Cultural exchanges between Japan and South Korea have made steady progress since the first deregulation of Japanese popular culture in South Korea in 1998, according to Kiyomi Kaneko, secretary general of the Foundation for Promotion of Music Industry and Culture (Promic).
South Koreans are still hindered from enjoying full access to Japanese songs by enduring state restrictions on Japanese popular culture.
Kaneko said he hopes an ongoing project involving Japanese and South Korean musicians will lead to greater deregulation of Japanese culture and boost music exchanges between Tokyo and Seoul.
Promic and its South Korean counterpart agreed to make a CD featuring both Japanese and South Korean artists singing in their native languages. In 1999, the two foundations jointly established a task force, titled Project 2002, aimed at promoting the CD project.

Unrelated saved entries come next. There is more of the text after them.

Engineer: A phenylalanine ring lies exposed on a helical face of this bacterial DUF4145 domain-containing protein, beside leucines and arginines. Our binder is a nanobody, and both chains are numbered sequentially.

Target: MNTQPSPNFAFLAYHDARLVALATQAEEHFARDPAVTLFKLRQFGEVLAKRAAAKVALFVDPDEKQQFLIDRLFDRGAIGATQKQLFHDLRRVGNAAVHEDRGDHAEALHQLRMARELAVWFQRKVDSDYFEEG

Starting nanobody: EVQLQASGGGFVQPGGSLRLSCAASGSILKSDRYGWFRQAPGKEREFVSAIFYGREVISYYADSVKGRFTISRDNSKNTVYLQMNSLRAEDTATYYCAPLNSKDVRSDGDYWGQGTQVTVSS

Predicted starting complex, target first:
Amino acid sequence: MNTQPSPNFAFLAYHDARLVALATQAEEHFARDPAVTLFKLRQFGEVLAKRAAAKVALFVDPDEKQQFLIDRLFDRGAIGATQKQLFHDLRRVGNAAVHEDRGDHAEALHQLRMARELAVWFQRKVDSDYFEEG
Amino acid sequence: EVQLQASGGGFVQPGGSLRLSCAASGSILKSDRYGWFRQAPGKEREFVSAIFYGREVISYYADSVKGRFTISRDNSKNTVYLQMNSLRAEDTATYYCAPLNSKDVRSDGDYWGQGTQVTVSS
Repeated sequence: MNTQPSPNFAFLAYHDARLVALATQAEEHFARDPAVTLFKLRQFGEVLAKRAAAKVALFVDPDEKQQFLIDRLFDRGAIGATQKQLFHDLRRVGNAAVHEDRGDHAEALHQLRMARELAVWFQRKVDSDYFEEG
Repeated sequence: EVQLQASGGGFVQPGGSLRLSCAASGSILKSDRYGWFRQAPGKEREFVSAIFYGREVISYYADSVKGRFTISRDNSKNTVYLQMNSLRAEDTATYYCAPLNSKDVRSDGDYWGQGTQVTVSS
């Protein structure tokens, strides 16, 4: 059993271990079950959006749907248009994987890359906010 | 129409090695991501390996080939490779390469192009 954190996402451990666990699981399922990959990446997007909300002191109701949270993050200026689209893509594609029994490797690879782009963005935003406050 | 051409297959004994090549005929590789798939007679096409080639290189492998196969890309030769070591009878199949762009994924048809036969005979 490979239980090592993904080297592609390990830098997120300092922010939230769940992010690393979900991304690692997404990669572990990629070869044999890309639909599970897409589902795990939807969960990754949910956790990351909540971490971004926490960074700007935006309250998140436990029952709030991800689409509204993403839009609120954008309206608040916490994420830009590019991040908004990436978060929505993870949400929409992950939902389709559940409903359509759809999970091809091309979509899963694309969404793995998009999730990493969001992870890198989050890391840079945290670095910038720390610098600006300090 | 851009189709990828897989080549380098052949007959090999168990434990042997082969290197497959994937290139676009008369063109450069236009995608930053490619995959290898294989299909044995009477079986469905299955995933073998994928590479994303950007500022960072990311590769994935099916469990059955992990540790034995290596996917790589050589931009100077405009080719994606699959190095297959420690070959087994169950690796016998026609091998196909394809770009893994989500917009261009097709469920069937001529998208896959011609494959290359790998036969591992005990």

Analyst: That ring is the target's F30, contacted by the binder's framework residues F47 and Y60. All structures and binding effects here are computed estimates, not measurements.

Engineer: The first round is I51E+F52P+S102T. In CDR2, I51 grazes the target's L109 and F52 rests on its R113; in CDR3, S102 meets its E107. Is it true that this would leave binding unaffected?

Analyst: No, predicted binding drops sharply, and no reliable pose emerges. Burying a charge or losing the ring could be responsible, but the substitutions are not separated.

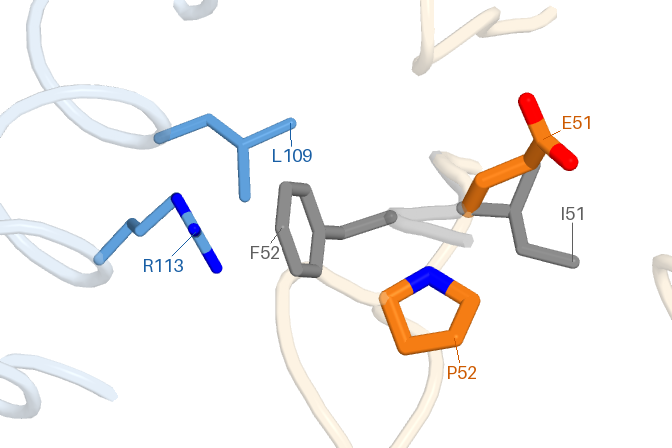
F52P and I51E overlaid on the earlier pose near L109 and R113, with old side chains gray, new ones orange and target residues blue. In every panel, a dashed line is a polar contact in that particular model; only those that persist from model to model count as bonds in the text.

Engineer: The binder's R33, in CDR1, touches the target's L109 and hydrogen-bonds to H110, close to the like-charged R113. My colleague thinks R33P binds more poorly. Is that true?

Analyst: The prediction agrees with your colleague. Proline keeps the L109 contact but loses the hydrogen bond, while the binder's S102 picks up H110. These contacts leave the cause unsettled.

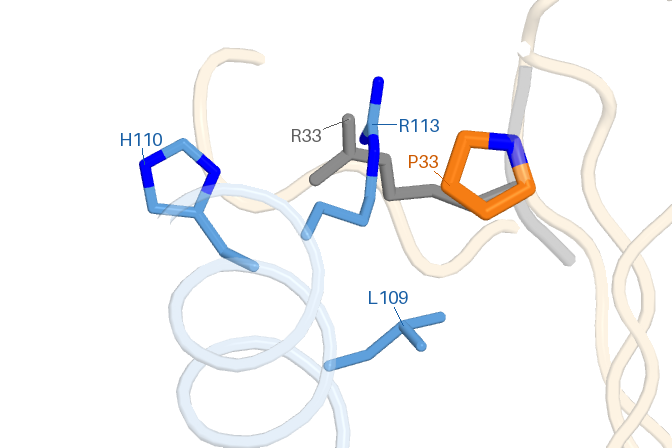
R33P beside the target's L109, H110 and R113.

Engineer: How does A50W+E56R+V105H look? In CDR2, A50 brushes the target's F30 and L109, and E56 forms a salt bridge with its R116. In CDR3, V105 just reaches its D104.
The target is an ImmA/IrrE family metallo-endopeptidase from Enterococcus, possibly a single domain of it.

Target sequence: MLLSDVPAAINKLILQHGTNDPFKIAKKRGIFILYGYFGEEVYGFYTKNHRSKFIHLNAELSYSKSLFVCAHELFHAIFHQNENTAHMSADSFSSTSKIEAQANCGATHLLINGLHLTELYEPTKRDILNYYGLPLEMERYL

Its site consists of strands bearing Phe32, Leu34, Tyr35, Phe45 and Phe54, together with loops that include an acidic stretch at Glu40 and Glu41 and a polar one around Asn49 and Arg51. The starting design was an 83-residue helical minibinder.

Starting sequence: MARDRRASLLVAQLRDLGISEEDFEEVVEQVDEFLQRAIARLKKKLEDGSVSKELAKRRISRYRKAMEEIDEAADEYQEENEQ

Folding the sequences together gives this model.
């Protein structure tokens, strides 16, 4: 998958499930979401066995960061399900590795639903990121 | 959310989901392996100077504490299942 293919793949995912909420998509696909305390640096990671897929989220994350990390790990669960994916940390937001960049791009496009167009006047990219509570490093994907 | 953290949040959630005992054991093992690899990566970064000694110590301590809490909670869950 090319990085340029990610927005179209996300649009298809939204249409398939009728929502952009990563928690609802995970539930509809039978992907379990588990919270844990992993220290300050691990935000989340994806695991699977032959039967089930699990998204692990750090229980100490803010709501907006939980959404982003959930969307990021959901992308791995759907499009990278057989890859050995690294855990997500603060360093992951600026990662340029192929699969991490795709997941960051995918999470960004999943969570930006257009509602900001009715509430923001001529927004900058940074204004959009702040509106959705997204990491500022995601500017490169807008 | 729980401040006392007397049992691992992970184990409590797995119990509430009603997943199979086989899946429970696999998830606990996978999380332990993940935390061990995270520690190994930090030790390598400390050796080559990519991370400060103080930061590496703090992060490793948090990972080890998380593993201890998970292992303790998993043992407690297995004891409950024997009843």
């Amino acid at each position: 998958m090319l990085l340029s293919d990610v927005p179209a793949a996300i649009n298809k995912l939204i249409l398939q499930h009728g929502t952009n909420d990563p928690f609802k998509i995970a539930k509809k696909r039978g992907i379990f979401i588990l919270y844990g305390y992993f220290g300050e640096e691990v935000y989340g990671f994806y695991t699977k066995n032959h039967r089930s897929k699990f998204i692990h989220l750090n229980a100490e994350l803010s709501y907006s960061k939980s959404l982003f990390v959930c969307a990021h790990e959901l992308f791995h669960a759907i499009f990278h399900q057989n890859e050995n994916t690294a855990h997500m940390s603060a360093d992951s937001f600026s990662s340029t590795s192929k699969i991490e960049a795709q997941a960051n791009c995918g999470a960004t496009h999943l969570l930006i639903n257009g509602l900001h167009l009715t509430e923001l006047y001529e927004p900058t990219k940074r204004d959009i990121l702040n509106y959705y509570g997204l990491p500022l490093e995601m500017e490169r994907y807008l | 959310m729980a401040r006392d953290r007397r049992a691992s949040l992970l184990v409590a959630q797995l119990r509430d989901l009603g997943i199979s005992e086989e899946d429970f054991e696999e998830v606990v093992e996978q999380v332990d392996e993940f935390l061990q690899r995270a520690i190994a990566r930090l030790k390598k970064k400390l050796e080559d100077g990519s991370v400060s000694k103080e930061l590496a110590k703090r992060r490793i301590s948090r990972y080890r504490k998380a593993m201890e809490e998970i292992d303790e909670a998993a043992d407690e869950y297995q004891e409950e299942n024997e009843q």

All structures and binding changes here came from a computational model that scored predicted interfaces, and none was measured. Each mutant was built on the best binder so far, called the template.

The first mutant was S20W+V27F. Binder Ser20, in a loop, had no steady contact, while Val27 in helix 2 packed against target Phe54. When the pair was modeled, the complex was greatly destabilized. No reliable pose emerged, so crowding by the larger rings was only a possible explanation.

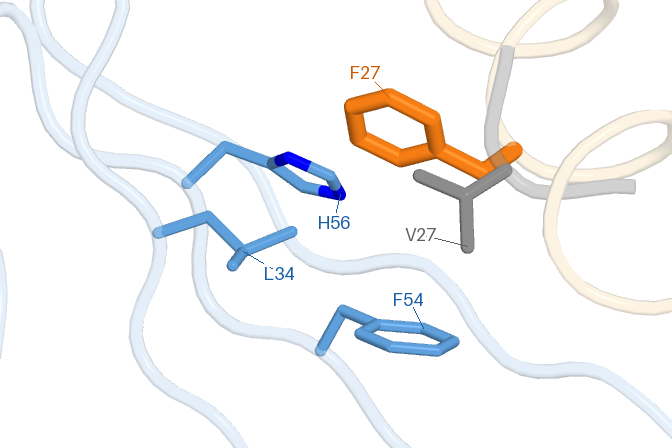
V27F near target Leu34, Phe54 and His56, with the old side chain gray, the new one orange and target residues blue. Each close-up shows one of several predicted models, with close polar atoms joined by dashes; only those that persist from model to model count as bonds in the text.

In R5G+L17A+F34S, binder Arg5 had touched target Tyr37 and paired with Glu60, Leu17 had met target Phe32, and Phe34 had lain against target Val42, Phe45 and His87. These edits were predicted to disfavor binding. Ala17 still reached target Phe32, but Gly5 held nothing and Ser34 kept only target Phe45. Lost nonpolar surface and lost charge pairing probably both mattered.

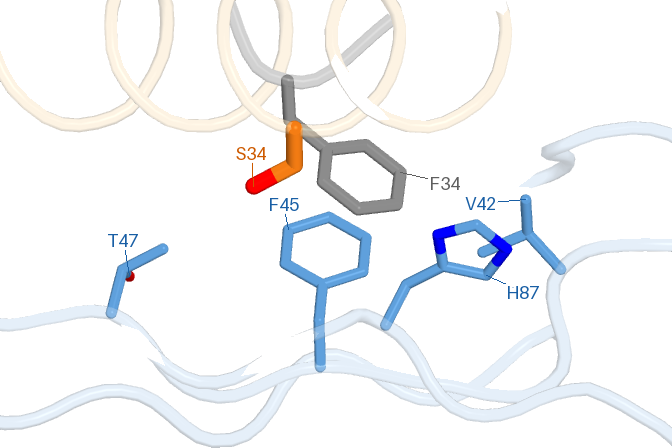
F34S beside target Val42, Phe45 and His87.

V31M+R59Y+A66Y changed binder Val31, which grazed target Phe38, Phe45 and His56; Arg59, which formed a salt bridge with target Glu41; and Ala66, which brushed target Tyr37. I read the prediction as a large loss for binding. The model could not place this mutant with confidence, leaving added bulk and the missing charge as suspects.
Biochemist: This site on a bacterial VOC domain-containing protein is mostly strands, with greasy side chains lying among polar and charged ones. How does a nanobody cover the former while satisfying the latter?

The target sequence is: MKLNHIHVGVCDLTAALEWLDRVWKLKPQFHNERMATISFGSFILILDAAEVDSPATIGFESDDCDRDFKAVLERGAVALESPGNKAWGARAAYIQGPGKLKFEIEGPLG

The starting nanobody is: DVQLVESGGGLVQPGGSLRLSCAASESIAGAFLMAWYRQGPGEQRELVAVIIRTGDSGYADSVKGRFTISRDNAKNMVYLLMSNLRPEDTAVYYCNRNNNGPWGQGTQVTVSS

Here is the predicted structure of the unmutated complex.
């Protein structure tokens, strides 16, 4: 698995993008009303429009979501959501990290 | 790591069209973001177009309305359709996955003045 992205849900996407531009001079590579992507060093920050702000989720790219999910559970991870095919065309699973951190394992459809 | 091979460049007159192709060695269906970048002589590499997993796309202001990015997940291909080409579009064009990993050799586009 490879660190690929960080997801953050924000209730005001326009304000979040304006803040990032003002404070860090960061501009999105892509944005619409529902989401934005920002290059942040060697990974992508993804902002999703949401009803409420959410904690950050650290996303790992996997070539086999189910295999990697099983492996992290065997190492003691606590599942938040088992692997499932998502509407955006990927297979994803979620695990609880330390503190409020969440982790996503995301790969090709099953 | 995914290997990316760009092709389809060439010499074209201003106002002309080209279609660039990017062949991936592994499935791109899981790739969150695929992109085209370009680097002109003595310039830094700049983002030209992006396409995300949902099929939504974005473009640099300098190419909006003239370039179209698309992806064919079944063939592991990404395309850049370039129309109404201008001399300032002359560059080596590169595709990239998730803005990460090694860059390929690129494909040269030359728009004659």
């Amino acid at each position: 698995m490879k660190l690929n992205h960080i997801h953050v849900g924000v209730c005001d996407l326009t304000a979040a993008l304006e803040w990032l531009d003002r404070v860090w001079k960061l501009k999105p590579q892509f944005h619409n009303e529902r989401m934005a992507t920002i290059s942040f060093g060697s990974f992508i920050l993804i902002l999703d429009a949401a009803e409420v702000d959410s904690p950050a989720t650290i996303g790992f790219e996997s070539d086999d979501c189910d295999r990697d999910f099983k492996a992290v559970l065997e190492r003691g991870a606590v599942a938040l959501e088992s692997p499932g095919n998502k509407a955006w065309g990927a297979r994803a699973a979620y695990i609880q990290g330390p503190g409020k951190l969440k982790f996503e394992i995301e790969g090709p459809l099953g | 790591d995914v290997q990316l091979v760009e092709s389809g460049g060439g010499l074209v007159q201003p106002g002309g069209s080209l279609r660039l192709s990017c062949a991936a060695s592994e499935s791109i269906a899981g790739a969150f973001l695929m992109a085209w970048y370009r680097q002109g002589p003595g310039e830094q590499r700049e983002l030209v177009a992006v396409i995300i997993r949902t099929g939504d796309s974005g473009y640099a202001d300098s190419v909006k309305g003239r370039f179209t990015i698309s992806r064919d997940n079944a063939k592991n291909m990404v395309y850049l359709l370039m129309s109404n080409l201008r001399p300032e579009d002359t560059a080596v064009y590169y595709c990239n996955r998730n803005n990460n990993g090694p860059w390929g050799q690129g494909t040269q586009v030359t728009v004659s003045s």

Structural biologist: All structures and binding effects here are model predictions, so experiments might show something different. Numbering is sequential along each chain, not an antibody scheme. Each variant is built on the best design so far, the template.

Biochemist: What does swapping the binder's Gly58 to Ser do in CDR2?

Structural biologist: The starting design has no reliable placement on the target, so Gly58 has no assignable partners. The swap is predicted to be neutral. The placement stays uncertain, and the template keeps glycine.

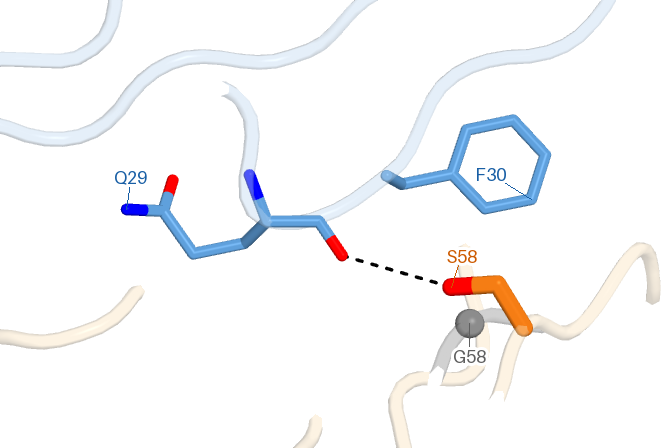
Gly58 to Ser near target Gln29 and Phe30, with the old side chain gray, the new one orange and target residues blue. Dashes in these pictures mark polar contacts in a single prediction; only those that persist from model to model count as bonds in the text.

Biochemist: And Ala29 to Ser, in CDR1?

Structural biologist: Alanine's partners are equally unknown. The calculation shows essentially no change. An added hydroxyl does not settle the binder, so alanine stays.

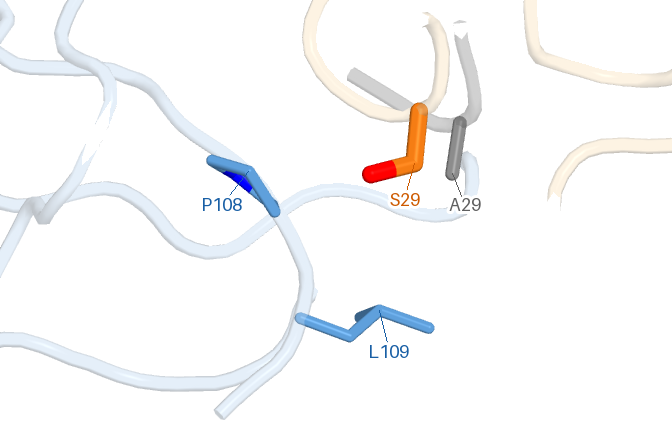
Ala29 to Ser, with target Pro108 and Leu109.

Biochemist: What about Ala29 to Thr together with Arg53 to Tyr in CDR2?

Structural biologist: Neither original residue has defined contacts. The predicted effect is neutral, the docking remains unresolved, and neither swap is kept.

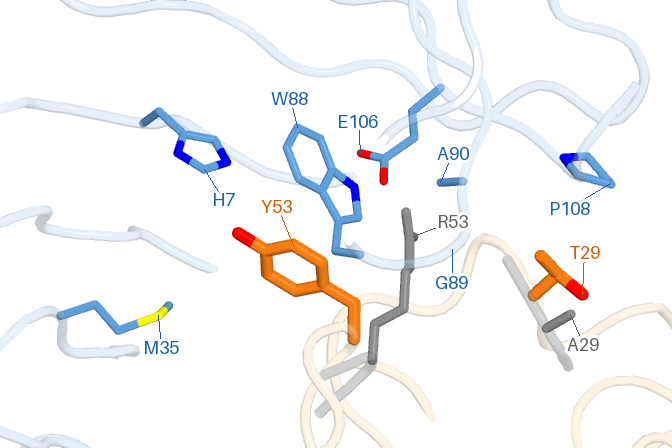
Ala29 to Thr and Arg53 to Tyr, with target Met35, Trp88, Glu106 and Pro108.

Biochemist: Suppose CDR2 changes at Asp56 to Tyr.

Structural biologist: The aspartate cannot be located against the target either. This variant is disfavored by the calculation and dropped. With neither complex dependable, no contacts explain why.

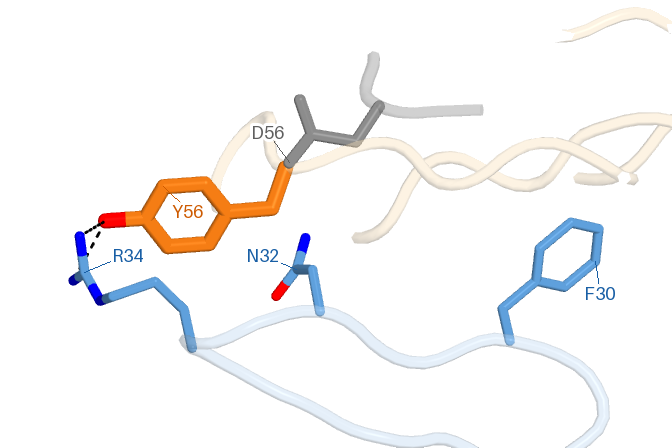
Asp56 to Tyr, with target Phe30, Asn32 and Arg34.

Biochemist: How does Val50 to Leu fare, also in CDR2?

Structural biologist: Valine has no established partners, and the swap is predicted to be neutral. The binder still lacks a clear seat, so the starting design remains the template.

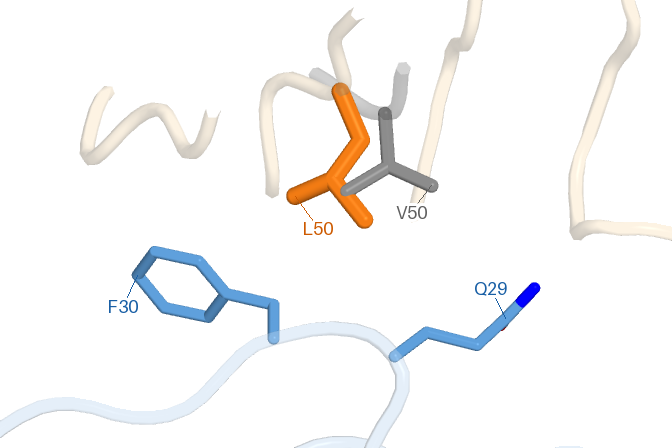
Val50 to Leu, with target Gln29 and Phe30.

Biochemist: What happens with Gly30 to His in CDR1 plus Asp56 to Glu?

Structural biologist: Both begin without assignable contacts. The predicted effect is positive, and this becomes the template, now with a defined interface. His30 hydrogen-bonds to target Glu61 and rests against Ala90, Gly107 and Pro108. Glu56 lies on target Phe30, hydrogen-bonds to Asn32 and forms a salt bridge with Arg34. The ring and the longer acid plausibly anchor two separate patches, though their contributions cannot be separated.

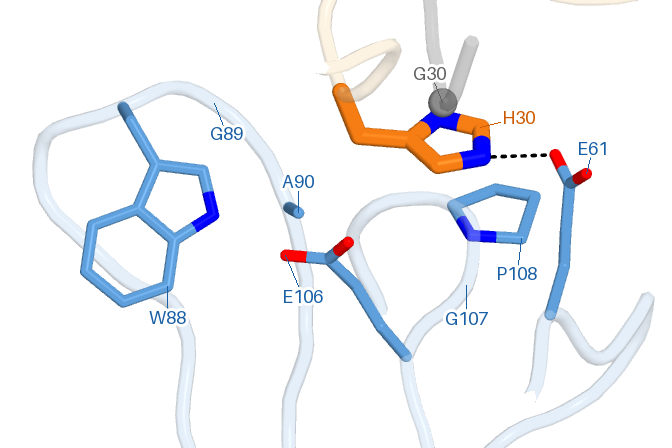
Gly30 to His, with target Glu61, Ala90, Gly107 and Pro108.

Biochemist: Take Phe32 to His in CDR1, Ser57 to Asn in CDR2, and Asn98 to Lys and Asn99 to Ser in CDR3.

It is the first time a CD featuring Japanese songs will be marketed in South Korea, where severe restrictions were imposed on Japanese culture in the wake of Japan’s clampdown on Korean culture and language during its colonial rule of the Korean Peninsula between 1910 and 1945.
Under the leadership of President Kim Dae Jung, who took office in February 1998, Seoul has lifted these restrictions step by step. Just eight months after Kim took over, internationally acclaimed Japanese films and comics were let into the country.
Yet the sale of CDs featuring Japanese songs remains prohibited and Japanese songs cannot be aired on the radio or television.
Somewhat surprisingly, however, the South Korean Ministry of Culture and Tourism decided in February to allow the release of the CD in question, on grounds that sales will promote exchanges between Japan and South Korea and contribute to the success of the 2002 World Cup, which will be cohosted by the two countries.
Numerous well-known artists from both countries are participating in the project. Among the Japanese contributors are four all-male pop groups — Tube, Chage & Aska, Pornographity and Deen — along with female duo Puffy and pop diva Yuki Koyanagi.
Six South Korean artists, including pop group Jawoorim and male vocalist Jo Sung Mo, are participating in the project.
Promic said all 12 will sing in their native languages, with a few cross-cultural duets also in the pipeline.
Kaneko, 56, said Tube has shown strong interest in the project, adding that the group is considering performing a duet with a South Korean musician.
Some songs are likely to be specially written for the CD, while others will be compiled from the musicians’ original albums.
Kaneko downplayed the furor over a history textbook recently approved in Japan that critics in South Korea say distorts Japan’s wartime aggression. He stressed that even President Kim knows of the project, having discussed it during September meetings in Atami, Shizuoka Prefecture, with then Prime Minister Yoshiro Mori.
The CD, which will hit stores in both countries in late July, will be priced at 2,500 yen in Japan by Sony Music Entertainment (Japan) Inc.
In South Korea, a CD and VCD set will sell for 20,000 won (about 2,000 yen), with a cassette priced at 7,000 won.
Although Seoul has approved the release of the CD to promote the World Cup, soccer’s world governing body, FIFA, will not allow the songs on the CD to be sung at World Cup events.
Kaneko brushed this off, however, saying, “The most important thing is that the first CD including Japanese songs will be sold in South Korea.”
He added that the number of CD shipments has yet to be decided, as sales of the recording in South Korea will probably be five times more than those in Japan, with South Korean musicians having little coverage in Japan.
A chunk of the profits generated by sales of the CD is expected to be used to promote musical exchanges between the two countries.
According to Kaneko, the title and basic concept of the CD will be the same in both countries, although its cover design and song-order may vary. The title of the CD and all the songs to be included are expected to be officially announced in late May.